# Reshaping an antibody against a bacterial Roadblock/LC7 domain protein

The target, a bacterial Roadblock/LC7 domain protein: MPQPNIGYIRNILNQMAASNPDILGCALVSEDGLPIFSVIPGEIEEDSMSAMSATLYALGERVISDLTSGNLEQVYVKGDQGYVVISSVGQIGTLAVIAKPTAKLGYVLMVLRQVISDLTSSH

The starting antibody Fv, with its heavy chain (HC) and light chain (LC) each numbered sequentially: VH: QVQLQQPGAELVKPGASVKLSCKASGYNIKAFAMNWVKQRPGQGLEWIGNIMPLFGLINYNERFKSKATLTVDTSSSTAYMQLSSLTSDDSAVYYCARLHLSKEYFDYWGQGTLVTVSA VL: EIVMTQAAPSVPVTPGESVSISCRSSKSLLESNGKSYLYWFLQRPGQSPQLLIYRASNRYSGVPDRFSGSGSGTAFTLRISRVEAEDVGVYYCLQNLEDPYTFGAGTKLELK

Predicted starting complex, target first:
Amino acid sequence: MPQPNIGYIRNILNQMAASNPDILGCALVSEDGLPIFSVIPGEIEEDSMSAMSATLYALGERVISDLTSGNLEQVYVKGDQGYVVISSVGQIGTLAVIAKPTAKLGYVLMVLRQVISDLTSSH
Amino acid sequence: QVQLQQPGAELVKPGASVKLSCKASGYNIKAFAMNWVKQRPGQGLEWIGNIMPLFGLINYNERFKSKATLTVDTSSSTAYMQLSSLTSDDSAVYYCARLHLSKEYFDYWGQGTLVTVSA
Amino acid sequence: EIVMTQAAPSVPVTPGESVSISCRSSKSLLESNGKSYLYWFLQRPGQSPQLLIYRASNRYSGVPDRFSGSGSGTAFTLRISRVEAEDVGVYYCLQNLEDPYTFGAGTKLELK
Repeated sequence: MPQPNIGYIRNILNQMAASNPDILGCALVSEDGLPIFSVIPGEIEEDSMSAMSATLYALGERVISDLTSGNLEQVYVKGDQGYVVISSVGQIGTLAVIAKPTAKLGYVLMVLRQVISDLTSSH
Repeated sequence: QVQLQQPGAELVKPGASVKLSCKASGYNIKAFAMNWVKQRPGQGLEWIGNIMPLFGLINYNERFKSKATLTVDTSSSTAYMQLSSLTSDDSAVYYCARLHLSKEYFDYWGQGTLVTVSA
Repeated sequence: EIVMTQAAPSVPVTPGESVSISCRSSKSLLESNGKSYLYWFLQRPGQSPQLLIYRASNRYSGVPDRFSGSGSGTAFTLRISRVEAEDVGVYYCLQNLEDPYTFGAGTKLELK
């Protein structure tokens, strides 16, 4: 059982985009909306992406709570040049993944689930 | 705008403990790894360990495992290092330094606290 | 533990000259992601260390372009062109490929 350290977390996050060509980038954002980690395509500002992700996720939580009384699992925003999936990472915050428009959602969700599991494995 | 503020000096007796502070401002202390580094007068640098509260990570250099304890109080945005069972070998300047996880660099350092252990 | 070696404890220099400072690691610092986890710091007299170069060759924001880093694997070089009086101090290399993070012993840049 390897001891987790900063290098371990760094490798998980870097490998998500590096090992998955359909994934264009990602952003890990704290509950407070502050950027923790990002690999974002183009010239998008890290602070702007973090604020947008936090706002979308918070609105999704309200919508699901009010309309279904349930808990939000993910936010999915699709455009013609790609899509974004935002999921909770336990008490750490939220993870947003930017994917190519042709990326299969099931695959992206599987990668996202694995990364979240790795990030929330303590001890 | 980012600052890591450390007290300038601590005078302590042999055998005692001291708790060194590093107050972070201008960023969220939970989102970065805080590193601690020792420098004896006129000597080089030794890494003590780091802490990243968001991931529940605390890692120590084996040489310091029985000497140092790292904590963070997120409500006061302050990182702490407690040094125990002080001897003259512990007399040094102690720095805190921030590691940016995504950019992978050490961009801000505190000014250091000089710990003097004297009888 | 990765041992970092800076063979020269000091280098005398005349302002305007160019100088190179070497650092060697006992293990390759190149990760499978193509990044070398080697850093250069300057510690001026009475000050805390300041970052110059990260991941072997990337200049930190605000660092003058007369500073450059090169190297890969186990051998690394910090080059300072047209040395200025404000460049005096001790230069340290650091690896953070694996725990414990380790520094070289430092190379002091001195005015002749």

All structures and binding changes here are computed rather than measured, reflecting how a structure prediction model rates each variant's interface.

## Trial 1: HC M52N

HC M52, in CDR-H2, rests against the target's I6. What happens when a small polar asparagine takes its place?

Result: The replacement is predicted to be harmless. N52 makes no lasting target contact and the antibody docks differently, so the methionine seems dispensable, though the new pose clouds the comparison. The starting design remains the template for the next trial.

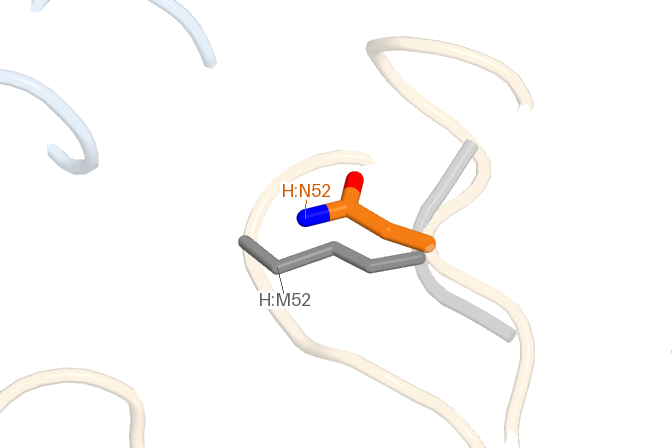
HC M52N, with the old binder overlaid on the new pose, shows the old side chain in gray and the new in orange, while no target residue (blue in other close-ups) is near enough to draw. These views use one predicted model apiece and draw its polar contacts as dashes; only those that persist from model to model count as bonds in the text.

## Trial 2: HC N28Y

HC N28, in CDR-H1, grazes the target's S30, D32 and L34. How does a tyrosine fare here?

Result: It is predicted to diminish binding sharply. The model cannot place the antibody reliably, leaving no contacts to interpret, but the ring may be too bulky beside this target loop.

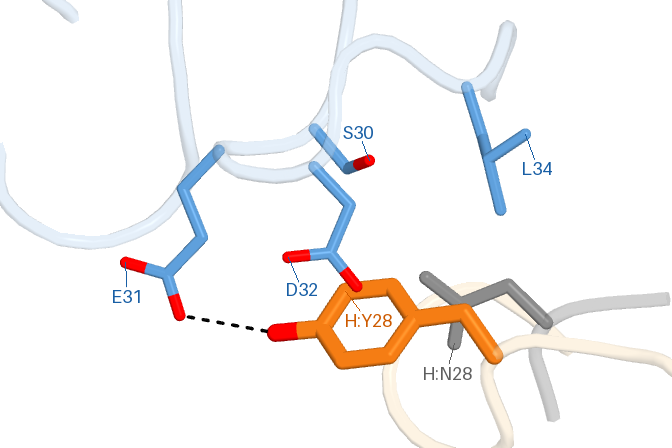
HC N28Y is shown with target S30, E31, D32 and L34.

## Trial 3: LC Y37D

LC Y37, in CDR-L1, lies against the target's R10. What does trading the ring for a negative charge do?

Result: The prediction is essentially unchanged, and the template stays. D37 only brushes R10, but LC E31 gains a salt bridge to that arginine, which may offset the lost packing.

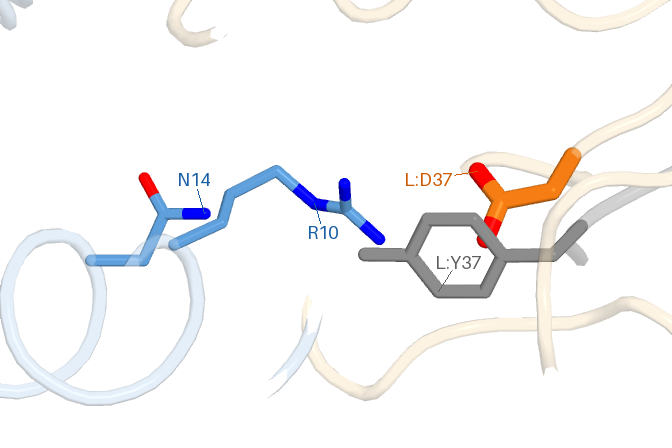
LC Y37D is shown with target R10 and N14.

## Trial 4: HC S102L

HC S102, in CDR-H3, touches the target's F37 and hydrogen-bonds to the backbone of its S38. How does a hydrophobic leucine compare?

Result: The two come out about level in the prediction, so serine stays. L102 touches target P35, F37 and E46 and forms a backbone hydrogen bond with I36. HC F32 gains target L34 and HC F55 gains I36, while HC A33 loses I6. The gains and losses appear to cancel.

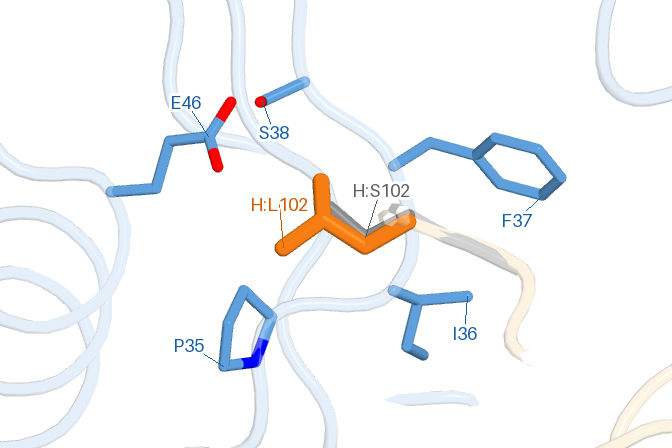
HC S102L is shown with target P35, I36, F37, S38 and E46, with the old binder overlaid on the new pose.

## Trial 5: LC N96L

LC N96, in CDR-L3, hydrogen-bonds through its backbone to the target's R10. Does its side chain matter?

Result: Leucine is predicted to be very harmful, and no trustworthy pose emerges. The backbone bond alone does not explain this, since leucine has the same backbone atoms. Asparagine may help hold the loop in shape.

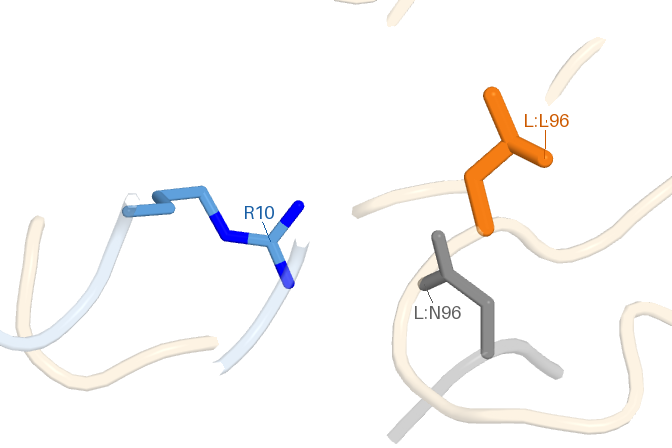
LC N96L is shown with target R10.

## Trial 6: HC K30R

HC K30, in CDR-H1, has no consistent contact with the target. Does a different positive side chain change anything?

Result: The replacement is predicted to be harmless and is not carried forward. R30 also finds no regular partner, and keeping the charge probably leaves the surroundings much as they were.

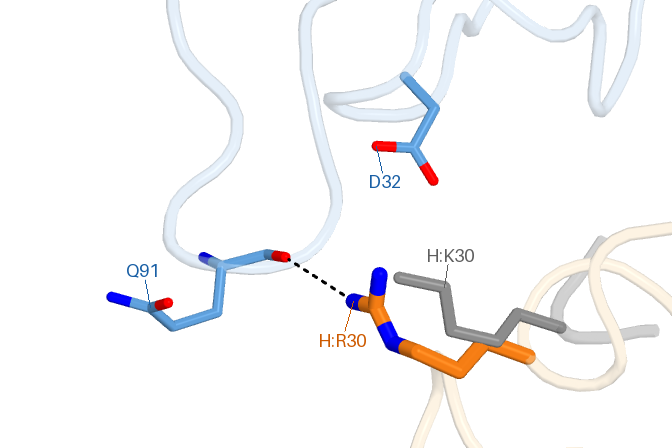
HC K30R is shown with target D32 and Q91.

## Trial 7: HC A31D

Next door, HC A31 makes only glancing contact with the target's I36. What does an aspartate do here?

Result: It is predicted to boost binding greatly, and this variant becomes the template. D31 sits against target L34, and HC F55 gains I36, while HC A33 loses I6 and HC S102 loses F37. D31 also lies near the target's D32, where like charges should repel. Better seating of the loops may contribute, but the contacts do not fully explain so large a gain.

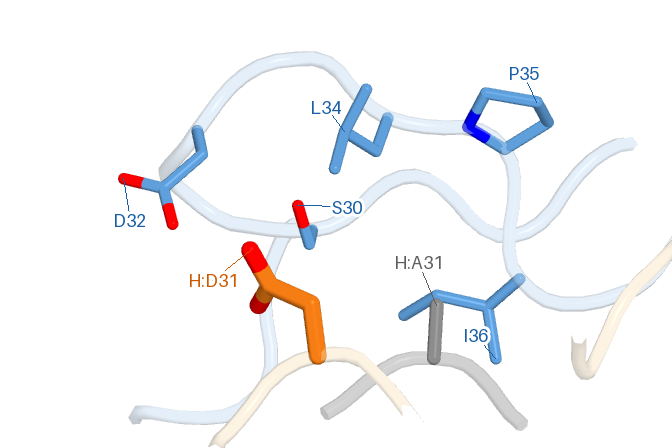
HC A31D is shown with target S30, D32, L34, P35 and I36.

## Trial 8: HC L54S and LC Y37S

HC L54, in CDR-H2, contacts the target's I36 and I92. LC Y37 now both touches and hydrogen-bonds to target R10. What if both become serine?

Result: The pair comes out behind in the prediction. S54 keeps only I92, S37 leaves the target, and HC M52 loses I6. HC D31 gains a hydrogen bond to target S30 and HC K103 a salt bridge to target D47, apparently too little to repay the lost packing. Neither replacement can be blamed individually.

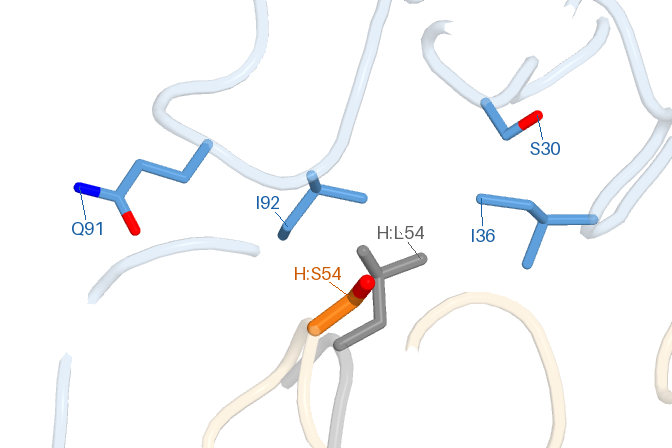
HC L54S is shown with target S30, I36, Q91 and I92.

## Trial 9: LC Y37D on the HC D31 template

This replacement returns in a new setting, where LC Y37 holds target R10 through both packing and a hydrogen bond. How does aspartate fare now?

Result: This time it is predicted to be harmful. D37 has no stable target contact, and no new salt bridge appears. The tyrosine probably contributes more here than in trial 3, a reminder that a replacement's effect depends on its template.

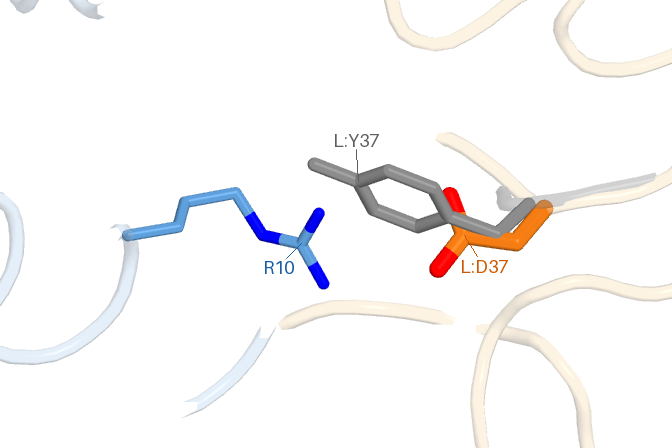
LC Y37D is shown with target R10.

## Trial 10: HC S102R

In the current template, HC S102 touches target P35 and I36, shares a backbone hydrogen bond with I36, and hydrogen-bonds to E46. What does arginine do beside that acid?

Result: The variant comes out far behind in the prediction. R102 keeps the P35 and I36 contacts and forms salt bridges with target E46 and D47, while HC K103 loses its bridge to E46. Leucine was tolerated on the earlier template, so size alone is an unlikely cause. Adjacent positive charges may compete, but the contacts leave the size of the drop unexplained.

· · · · ·

Directions - Copy each line of the listing that contains the string "fare".

Answer space -
HC N28, in CDR-H1, grazes the target's S30, D32 and L34. How does a tyrosine fare here?
This replacement returns in a new setting, where LC Y37 holds target R10 through both packing and a hydrogen bond. How does aspartate fare now?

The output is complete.